Sheldon: I’m highly interested in education, so I think that’s important. The government provides 25 percent of its annual budget towards education, one of the highest percentages in the world.

But about 10 percent of children in Thailand are not enrolled in primary schools and, by the age of 17, only 60 percent remain in school. And when you look at the final outcome of what the students in Thailand achieve, it’s quite low. And if you look at international tests of achievement, Thailand is near the bottom of the list.

For example, there’s something called the English Proficiency Index, which is an attempt to test how well countries are achieving in English, which is important not only for global trade, but also for ASEAN integration. In this Index, out of 60 countries, Thailand ranks 55th and Vietnam is 28th. In another international test, Thailand ranks 50 out of 60 countries regarding mathematics and 48th in science and reading.

So again, Thailand is considerably lower than Singapore, Vietnam, and many other countries.
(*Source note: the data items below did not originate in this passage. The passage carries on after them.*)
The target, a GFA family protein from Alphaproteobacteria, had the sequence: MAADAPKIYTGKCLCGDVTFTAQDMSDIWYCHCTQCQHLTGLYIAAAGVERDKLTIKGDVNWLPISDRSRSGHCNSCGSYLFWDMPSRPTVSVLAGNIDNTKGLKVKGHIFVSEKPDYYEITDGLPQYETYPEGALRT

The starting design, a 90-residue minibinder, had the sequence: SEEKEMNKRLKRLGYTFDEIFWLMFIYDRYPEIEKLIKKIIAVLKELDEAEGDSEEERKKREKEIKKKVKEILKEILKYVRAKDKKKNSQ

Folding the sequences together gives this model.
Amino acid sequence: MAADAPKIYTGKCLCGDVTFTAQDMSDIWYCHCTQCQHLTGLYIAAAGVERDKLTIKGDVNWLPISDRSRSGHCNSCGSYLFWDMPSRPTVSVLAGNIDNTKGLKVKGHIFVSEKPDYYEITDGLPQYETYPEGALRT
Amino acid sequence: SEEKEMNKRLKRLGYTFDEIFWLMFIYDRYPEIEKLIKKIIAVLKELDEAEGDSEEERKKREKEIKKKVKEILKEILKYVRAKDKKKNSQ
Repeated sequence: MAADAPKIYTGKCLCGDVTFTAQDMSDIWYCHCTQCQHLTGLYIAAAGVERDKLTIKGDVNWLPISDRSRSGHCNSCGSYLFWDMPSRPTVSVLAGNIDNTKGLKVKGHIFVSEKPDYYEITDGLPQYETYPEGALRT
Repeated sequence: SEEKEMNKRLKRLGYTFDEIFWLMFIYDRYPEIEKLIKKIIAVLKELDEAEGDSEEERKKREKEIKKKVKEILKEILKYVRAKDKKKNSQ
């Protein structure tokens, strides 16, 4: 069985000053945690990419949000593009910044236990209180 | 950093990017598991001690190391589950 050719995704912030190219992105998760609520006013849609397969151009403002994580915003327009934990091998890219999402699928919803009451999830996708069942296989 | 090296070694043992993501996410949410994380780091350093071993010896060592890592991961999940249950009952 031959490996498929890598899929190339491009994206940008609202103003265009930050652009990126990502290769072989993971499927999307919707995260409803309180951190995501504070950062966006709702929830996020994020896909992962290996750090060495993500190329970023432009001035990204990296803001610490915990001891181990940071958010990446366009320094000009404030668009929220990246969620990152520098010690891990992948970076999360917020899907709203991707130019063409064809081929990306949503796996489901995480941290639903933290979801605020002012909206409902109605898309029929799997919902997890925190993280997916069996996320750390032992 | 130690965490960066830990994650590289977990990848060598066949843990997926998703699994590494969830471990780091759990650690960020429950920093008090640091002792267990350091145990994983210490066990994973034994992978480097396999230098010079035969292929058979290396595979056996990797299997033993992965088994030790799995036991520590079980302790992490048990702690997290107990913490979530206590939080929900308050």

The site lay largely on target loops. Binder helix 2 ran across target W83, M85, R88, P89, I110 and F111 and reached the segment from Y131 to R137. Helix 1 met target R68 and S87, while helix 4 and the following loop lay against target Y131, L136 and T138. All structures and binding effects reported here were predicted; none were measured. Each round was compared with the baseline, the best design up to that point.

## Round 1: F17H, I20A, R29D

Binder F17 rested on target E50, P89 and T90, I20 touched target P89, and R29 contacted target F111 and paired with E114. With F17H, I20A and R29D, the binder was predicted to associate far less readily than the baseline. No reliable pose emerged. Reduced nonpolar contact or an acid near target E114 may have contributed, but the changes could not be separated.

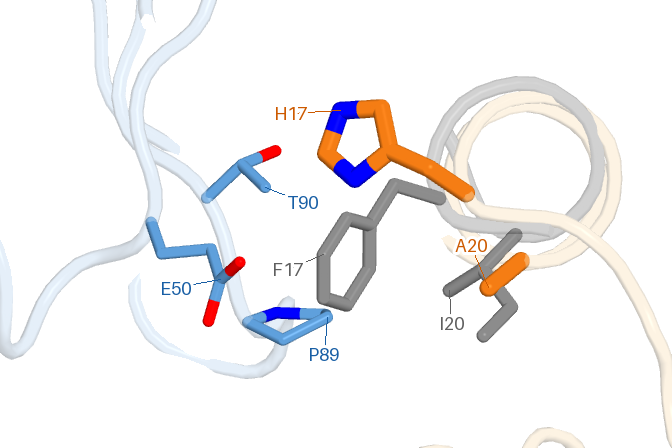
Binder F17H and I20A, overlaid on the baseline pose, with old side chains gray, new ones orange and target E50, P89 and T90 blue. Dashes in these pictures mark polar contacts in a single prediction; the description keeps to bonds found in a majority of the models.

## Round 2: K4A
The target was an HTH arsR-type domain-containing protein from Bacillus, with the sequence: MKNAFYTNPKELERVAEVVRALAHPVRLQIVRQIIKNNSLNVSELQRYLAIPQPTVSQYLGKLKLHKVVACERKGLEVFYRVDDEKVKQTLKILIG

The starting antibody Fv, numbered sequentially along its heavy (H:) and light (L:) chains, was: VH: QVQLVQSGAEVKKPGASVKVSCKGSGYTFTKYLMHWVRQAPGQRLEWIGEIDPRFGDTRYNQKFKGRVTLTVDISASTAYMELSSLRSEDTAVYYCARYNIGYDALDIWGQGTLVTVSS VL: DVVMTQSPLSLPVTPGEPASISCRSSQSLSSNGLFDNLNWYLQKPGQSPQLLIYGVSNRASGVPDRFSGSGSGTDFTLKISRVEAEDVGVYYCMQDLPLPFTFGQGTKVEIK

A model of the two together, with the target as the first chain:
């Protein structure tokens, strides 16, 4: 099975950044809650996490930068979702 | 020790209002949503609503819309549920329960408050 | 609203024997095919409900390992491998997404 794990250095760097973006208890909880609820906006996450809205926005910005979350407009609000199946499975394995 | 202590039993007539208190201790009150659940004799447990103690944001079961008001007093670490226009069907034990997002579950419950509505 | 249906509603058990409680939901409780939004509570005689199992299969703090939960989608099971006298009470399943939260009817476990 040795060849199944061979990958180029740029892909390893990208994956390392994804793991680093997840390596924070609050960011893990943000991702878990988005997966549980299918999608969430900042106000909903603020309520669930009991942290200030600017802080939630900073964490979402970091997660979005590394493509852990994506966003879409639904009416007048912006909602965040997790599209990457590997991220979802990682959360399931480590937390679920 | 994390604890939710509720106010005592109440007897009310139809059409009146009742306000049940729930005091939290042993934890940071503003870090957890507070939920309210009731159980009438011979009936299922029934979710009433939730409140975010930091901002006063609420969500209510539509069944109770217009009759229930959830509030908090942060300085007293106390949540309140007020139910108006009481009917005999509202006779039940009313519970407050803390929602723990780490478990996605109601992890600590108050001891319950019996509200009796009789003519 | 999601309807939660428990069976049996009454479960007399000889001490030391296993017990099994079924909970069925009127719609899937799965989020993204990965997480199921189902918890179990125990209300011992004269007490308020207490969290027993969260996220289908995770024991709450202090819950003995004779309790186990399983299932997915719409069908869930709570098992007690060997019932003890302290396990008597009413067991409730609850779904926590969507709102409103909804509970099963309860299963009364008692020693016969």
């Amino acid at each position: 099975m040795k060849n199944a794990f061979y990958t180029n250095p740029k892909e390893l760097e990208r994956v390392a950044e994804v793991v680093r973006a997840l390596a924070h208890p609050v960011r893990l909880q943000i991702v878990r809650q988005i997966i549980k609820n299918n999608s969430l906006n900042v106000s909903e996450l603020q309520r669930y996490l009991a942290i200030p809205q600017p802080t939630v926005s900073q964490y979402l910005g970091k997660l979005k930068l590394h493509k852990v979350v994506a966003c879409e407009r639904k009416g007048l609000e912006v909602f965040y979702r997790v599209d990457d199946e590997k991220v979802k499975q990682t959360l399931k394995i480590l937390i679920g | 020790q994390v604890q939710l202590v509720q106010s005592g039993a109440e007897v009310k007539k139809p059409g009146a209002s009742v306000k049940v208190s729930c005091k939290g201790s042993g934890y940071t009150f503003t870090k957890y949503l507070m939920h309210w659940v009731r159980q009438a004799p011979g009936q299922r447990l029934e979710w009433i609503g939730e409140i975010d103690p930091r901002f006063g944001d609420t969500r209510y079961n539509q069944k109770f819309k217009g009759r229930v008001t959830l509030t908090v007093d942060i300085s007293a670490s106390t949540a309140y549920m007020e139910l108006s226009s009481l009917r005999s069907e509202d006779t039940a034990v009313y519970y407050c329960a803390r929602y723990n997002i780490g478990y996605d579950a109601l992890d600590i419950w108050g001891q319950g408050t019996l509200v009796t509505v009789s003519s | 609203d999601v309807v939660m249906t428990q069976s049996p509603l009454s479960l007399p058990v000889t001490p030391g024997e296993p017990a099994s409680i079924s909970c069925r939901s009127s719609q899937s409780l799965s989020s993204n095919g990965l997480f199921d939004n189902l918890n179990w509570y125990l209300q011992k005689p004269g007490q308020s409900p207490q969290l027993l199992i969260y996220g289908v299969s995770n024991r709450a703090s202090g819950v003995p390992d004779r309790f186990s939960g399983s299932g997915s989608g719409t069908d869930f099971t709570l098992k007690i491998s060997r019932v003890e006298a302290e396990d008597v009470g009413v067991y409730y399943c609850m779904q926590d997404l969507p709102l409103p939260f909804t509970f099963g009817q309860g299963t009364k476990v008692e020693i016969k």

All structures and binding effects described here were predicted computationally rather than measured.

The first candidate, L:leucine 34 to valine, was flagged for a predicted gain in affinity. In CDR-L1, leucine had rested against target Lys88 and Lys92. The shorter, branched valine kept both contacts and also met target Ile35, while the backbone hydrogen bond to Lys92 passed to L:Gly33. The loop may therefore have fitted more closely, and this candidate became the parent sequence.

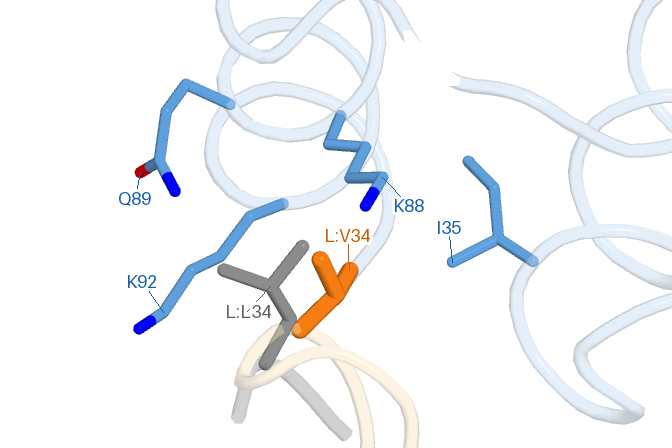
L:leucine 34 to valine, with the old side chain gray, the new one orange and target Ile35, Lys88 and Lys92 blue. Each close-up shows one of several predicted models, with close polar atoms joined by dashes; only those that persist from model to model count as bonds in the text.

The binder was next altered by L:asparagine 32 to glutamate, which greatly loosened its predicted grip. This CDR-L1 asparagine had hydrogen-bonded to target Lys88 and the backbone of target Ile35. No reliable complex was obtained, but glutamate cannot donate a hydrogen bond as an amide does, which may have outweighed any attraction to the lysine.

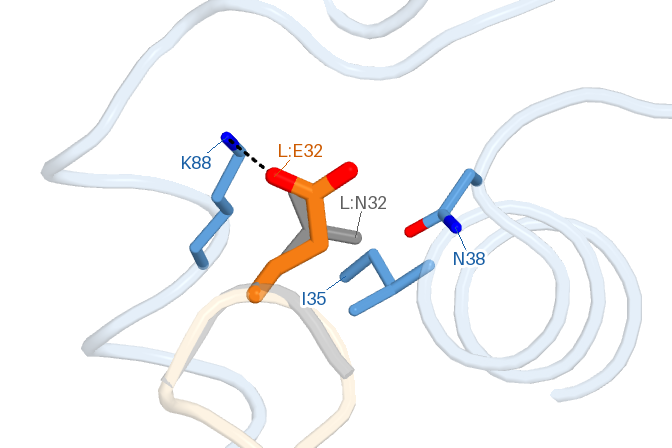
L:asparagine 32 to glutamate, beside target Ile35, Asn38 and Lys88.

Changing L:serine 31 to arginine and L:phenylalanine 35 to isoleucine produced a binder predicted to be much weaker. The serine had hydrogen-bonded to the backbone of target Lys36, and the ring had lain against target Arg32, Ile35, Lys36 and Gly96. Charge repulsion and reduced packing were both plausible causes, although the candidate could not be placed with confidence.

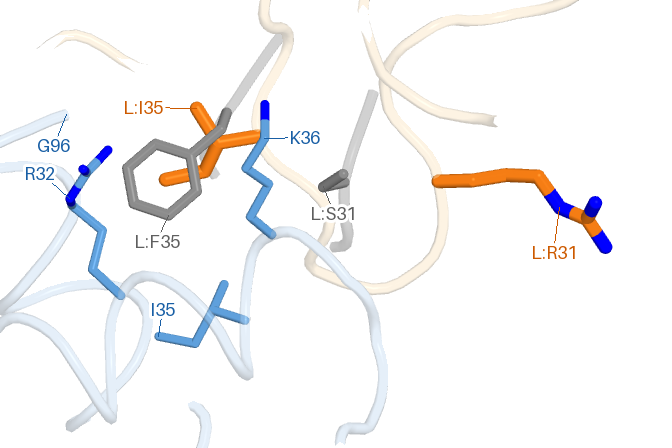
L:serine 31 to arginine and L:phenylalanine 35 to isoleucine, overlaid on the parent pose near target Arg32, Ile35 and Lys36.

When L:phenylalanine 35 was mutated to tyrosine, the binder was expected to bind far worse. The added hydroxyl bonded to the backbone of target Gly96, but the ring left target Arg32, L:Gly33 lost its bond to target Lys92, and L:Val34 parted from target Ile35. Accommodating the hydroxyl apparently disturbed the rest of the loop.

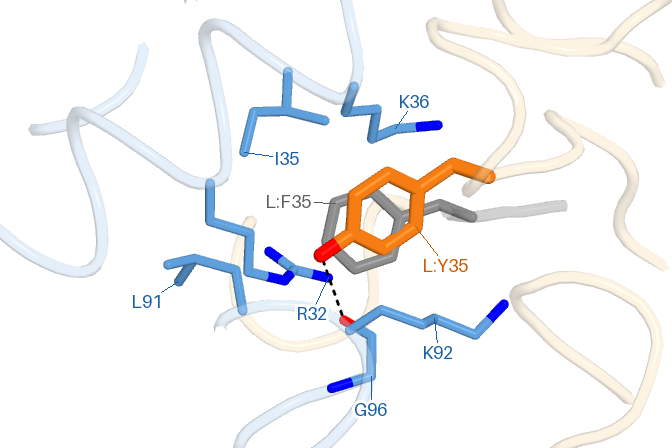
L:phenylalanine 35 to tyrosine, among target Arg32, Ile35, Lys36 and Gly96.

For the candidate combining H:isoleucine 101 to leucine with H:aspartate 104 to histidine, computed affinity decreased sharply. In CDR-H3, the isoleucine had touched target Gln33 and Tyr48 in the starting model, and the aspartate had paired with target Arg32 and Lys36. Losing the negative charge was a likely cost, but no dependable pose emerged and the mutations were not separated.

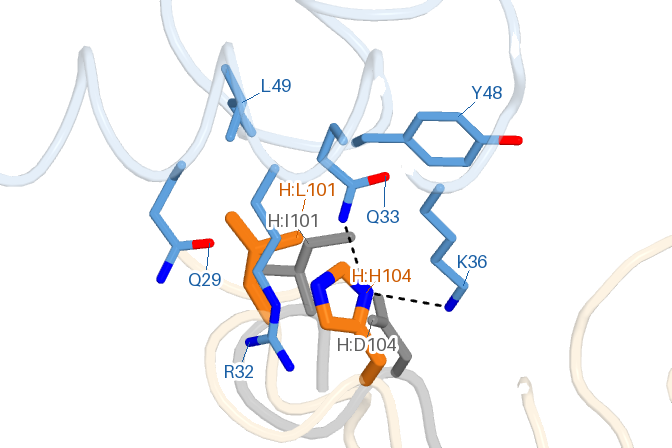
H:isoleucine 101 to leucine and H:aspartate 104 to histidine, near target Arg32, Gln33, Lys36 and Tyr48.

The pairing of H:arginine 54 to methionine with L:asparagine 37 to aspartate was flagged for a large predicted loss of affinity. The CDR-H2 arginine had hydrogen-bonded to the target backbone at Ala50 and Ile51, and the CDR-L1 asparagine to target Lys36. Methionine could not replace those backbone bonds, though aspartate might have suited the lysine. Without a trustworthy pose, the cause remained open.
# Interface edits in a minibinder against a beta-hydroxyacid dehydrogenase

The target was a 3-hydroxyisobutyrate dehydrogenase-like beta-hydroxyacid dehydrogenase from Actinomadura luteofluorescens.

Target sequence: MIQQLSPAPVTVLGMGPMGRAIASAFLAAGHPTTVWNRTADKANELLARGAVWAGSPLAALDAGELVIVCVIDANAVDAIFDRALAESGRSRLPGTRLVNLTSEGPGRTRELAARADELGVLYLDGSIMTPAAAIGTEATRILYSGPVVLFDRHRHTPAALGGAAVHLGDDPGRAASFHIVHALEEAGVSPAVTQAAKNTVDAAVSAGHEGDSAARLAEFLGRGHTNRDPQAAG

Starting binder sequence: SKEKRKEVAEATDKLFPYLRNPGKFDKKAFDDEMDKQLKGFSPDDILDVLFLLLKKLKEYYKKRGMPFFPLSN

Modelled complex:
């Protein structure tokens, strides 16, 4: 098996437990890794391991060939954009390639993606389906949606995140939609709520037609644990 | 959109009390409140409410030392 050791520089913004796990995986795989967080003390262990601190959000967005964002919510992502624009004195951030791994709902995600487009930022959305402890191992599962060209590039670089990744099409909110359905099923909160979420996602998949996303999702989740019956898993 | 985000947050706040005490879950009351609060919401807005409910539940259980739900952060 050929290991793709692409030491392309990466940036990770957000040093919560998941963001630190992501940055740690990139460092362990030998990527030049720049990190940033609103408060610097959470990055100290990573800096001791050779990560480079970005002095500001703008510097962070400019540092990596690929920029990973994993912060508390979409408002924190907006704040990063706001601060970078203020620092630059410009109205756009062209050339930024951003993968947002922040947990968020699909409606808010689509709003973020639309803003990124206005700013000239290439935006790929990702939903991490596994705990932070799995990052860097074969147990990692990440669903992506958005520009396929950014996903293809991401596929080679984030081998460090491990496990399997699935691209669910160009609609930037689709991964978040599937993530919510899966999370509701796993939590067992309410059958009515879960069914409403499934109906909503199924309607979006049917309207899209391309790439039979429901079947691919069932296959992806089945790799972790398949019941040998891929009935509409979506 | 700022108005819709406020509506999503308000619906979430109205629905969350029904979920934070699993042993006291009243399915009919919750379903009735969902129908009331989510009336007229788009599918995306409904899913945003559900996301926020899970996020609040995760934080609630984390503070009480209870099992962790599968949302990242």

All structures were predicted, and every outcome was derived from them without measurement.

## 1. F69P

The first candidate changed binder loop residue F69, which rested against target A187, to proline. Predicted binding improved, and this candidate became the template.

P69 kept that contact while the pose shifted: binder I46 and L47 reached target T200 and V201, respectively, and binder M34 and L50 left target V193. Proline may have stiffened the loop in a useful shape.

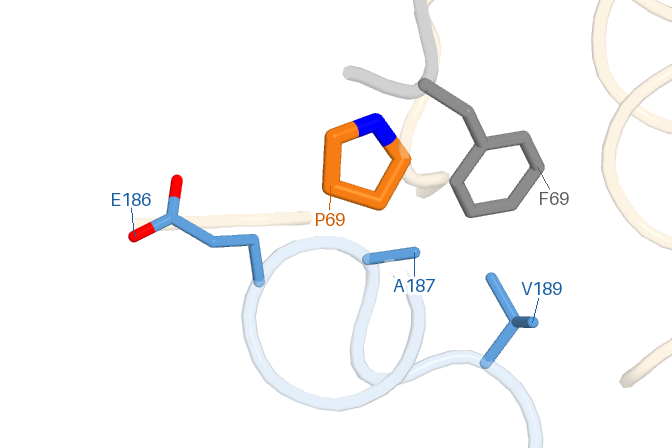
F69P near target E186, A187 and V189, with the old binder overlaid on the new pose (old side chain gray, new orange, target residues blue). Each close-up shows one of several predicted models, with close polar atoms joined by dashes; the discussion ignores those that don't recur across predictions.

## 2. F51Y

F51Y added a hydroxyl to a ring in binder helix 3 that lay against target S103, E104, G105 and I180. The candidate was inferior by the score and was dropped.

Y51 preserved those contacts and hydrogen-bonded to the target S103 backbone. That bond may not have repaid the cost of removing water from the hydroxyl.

This is not going to make Thailand competitive with other countries in terms of education, especially in English.

PM: So Vietnam, Singapore, and Malaysia have better education systems than Thailand?

Shaeffer: In many areas, yes, and Thailand has to find a way to make up that disadvantage by trying to improve the quality of its education system.

It needs more comprehensive early-childhood care and education starting with better health and nutrition from birth, greater use of the children’s mother tongue in the early years of primary school, which helps children more easily master literacy in Thai, better trained and better paid teachers, and a greater focus on critical thinking, creativity, and entrepreneurial skills rather than rote memorization. And it needs to focus more on making educational opportunities more equal between Bangkok and remote, rural areas; between children who speak Thai at home and those that don’t; between children with disabilities and those without; and between the rich and the poor.

Many children are not well supported by either the government or their families, especially in poor districts. Studying in Bangkok provides better advantages because of greater government support, but I think that schools in remote places should be given the same opportunity. More support for scholarships, for example, will improve the chance for all children in Thailand to get better quality education and so reduce the disparities that now exist in Thai society.

PM: Regarding the economy, what changes would you like to see when the government is sorted out its issues?

Shaeffer: I think there has to be a restoration of confidence, first inside of Thailand so that the economy is stable and can grow. That would be more attractive to investors outside of Thailand as well. People want to build factories, open new businesses, invest in property, etc., in a climate that assures stability and security for their investments.

This will actually become more important after 2015 when full ASEAN economic integration is launched. That will mean greater competition between Thailand and other ASEAN countries for investments. As other ASEAN countries gain better-trained professionals and skilled laborers, Thailand will have to convince investors that it still offers considerable benefits as opposed to other ASEAN countries.

Thailand was once a leading country of ASEAN, economically and educationally, but there is now much more competition from not only Singapore but also Malaysia, the Philippines, Vietnam, and more. So Thailand has to work hard to get back to the top.

PM: So you are retired here in Pattaya or in Bangkok, what are you doing now?

Sheldon: I meant to be retired, but it’s better to keep a bit busy than to be bored. I am still doing some work for UN agencies, international non-government organizations, and other institutions, writing papers, making presentations at conferences, and doing evaluations. My field is education, so I’m trying to keep myself busy by focusing on that profession.